Plants commonly used in liquid plant manure mixtures include:

- Nettles contain nitrogenous compounds, so are used as a compost activator or can be used to make a liquid fertilizer, which although low in phosphate, is useful in supplying magnesium, sulphur, and iron. They are also one of the few plants that can tolerate, and flourish in, soils rich in poultry droppings.
- Comfrey has high potassium content, making it particularly useful for flowering and fruiting plants — a complementary role to nettle’s nitrogen emphasis. The leaves are rich in potassium, which supports flowering and fruiting, along with nitrogen and phosphorus.
- Horsetail (E. arvense) has been approved for use as a fungicide in the European Union and the United Kingdom (since Brexit).

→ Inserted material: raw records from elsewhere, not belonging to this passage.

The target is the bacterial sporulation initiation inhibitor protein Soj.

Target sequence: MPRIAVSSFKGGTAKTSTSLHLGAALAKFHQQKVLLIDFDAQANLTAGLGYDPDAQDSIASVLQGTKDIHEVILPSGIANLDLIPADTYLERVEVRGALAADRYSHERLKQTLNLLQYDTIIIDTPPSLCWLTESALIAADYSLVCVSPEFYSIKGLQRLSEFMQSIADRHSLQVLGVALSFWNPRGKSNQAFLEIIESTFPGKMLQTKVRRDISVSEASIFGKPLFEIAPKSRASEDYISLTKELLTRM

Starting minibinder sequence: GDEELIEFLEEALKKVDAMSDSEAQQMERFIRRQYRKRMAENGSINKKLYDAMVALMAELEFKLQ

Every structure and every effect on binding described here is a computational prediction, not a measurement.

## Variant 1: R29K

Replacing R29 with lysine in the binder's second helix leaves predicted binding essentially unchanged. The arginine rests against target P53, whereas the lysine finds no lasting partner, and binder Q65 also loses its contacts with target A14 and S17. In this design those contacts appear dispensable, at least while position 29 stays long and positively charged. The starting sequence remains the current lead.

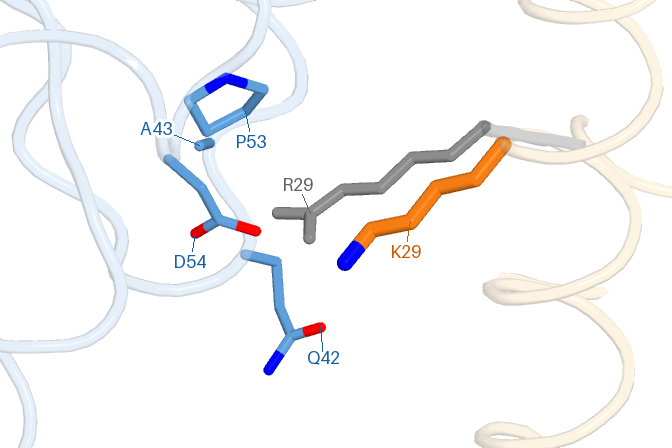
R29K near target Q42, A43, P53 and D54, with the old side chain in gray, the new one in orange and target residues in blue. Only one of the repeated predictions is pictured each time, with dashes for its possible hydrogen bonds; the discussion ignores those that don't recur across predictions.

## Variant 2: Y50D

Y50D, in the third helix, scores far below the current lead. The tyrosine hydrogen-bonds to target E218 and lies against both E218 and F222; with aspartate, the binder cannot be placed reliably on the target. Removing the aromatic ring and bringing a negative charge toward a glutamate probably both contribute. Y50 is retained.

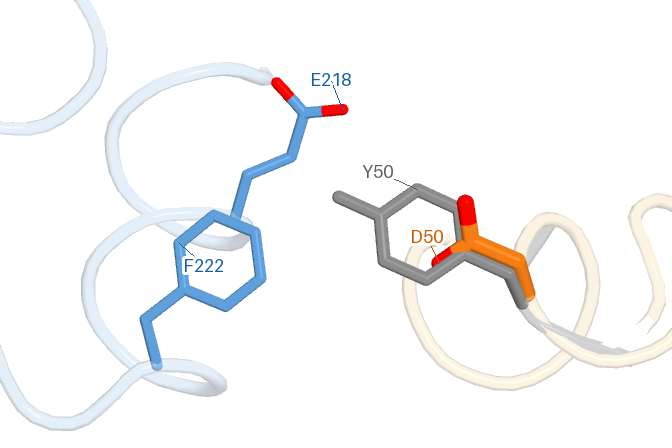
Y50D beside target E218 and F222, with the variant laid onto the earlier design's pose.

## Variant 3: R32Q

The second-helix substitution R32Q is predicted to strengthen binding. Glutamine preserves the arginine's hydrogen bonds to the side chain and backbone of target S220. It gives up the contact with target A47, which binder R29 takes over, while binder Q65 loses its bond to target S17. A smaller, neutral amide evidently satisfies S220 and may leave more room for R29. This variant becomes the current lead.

An acqueous extract of horsetail can be used to prevent fungal pathogens on crops.

== Uses ==
Liquid plant manures are used as follows:

- Soil drench — Diluted liquid is poured around the base of plants to deliver nutrients to the root zone.
- Foliar spray — A diluted solution is sprayed onto leaves, providing nutrients or in order to deter pests. Foliar applications should be avoided in direct sunlight to prevent leaf scorch.
- Compost activator — Small quantities can be added to compost heaps to accelerate decomposition.

== Political and regulatory situation ==
In 2017, the EU authorised the use of nettles (Urtica spp.) as a starting material for the production of commercial plant protection products.

In France, the introduction of new agricultural framework legislation in 2006 triggered a major controversy, the so-called "nettle manure war". The law banned the possession, marketing and advertising of unapproved plant protection products. Intended as a stricter legislation for conventional plant protection products and especially to better control banned products, this legislation also covered plant manures and other selfmade preparations that had never passed an official evaluation or approval process. It was widely seen as a lobbying success for agroindustry and a grotesque culmination of continued attacks on smallholder agriculture. A case involving agriculturist Éric Petiot, who was prosecuted by the General Directorate of Competition, Consumption and Repression of Frauds (DGCCRF) for co-authoring a popular book on plant manures, attracted public attention. The stinging nettle became the symbol of a movement and as a symbolic protest, activists distributed nettle water, for example, at weekly markets. The Ministry of Agriculture lifted the ban in April 2011.

In Germany, the ingredients for certain liquid plant manures or the respective plant extracts are listed by the Federal Office of Consumer Protection and Food Safety as plant strengthening agents and are commercially available from several manufacturers.